AIM OF THE TASK: In the listing below, find each line with the string "propionyl" and return it.

*** RECORDS ***

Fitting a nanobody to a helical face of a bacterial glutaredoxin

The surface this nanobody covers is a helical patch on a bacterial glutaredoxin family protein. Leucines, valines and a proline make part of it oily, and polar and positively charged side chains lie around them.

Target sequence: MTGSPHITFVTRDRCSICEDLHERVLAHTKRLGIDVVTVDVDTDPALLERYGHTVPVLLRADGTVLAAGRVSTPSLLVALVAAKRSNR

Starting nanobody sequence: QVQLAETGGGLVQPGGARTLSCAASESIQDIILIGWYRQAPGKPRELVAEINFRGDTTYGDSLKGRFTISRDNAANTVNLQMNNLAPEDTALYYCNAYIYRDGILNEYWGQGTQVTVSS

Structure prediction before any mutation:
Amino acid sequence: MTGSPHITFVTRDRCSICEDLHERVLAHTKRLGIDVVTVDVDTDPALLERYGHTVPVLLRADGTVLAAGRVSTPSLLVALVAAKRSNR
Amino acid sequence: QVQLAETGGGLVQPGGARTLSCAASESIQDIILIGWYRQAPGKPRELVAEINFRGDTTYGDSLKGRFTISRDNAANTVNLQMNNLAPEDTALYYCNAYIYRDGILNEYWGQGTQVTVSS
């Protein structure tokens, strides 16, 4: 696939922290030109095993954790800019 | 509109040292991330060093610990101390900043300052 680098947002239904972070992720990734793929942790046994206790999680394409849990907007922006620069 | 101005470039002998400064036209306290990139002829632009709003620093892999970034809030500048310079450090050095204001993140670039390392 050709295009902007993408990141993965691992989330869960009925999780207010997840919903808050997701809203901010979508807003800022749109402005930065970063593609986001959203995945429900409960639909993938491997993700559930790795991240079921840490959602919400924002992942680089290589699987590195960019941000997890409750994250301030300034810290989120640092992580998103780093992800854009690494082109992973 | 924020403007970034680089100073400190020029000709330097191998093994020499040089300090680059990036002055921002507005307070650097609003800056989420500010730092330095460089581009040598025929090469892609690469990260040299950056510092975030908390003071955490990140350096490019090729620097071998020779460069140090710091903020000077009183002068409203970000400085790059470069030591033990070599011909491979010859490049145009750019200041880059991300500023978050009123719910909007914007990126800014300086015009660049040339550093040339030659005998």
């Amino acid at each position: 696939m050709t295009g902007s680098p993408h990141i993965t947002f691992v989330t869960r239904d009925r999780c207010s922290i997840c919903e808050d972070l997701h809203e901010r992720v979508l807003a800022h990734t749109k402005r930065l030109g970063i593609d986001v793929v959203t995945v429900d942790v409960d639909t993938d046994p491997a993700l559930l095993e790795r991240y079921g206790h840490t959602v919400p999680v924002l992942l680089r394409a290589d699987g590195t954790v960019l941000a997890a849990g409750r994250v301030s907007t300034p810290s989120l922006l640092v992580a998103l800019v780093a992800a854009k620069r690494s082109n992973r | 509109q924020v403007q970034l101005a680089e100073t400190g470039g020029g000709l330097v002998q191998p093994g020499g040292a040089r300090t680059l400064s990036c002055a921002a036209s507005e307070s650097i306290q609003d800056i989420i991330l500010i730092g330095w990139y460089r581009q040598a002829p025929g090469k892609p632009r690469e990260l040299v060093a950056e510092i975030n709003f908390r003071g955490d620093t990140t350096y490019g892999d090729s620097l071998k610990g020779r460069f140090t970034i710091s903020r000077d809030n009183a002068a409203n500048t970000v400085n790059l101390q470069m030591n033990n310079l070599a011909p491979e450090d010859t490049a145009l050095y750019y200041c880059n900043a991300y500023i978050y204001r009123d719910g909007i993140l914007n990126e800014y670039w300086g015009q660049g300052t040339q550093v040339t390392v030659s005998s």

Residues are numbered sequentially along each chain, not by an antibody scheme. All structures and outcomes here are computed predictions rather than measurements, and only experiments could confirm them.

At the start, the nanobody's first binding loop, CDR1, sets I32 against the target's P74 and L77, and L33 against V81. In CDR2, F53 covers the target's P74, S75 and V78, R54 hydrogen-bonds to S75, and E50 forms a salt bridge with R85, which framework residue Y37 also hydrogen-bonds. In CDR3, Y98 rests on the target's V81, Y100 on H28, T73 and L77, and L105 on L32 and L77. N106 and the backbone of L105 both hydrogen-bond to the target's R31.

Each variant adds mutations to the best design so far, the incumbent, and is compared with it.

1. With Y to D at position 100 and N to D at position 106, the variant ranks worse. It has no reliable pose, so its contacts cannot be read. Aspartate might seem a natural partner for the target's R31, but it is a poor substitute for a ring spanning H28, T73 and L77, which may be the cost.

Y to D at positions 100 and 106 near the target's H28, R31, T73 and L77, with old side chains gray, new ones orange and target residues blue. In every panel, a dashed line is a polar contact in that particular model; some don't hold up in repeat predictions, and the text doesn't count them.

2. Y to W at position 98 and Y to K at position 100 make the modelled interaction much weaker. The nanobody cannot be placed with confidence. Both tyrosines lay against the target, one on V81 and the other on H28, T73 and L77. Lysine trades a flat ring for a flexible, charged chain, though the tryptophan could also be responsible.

*** End of RECORDS ***
*** RECORDS ***

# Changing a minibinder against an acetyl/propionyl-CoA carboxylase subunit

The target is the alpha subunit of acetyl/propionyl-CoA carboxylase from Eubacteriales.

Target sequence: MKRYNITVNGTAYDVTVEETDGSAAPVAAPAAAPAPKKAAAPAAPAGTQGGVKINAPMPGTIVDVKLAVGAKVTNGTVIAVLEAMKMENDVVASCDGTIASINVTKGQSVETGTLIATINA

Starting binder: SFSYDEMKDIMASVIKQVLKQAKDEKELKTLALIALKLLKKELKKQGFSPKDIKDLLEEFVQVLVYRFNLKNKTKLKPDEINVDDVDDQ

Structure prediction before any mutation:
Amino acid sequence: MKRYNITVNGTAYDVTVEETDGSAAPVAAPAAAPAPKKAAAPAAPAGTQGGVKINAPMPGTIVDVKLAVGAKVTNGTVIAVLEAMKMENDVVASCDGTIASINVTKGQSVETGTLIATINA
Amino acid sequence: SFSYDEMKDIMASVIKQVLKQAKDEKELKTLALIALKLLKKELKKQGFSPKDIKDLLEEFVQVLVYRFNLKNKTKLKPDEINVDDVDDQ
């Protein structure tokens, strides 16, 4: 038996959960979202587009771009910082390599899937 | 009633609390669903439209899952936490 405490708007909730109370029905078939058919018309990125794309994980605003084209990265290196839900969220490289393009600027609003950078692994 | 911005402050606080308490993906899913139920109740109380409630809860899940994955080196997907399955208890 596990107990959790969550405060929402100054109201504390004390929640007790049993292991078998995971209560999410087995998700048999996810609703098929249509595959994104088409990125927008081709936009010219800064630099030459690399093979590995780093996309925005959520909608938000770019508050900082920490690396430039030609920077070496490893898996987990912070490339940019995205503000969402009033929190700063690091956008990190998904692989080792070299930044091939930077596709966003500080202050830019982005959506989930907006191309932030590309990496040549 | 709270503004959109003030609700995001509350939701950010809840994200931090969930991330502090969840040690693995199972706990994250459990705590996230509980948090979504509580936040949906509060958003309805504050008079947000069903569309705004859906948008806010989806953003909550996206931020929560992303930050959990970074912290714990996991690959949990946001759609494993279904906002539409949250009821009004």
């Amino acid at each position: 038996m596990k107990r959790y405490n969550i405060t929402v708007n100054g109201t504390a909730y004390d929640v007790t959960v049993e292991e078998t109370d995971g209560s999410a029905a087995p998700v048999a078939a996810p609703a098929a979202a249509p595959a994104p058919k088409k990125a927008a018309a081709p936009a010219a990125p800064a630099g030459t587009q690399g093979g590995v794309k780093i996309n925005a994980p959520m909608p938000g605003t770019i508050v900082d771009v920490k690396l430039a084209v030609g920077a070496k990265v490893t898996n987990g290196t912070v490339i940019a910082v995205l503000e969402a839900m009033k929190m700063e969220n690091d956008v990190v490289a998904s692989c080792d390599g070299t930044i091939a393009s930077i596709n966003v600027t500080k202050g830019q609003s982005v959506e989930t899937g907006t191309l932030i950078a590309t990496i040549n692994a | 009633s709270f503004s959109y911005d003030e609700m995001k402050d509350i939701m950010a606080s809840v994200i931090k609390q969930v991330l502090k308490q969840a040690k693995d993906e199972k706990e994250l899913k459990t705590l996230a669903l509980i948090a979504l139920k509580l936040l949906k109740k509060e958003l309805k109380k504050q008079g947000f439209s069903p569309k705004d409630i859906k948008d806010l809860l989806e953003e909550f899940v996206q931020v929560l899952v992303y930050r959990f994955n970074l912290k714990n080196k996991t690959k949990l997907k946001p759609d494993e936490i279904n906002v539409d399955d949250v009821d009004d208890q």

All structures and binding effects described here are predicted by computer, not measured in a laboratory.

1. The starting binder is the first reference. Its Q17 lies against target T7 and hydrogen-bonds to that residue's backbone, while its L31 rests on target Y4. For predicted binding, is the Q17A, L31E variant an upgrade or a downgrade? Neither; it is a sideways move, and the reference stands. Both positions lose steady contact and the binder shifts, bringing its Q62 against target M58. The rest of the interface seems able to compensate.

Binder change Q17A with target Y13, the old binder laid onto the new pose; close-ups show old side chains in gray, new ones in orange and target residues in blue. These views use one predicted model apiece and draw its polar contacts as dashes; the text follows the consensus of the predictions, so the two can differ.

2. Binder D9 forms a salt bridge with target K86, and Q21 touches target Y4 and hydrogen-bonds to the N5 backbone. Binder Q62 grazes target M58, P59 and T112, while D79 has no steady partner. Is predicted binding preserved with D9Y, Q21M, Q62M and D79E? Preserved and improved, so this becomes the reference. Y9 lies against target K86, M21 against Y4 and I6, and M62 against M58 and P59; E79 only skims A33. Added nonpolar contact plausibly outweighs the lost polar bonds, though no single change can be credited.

*** End of RECORDS ***

RESPONSE TO THIS TASK:
# Changing a minibinder against an acetyl/propionyl-CoA carboxylase subunit
The target is the alpha subunit of acetyl/propionyl-CoA carboxylase from Eubacteriales.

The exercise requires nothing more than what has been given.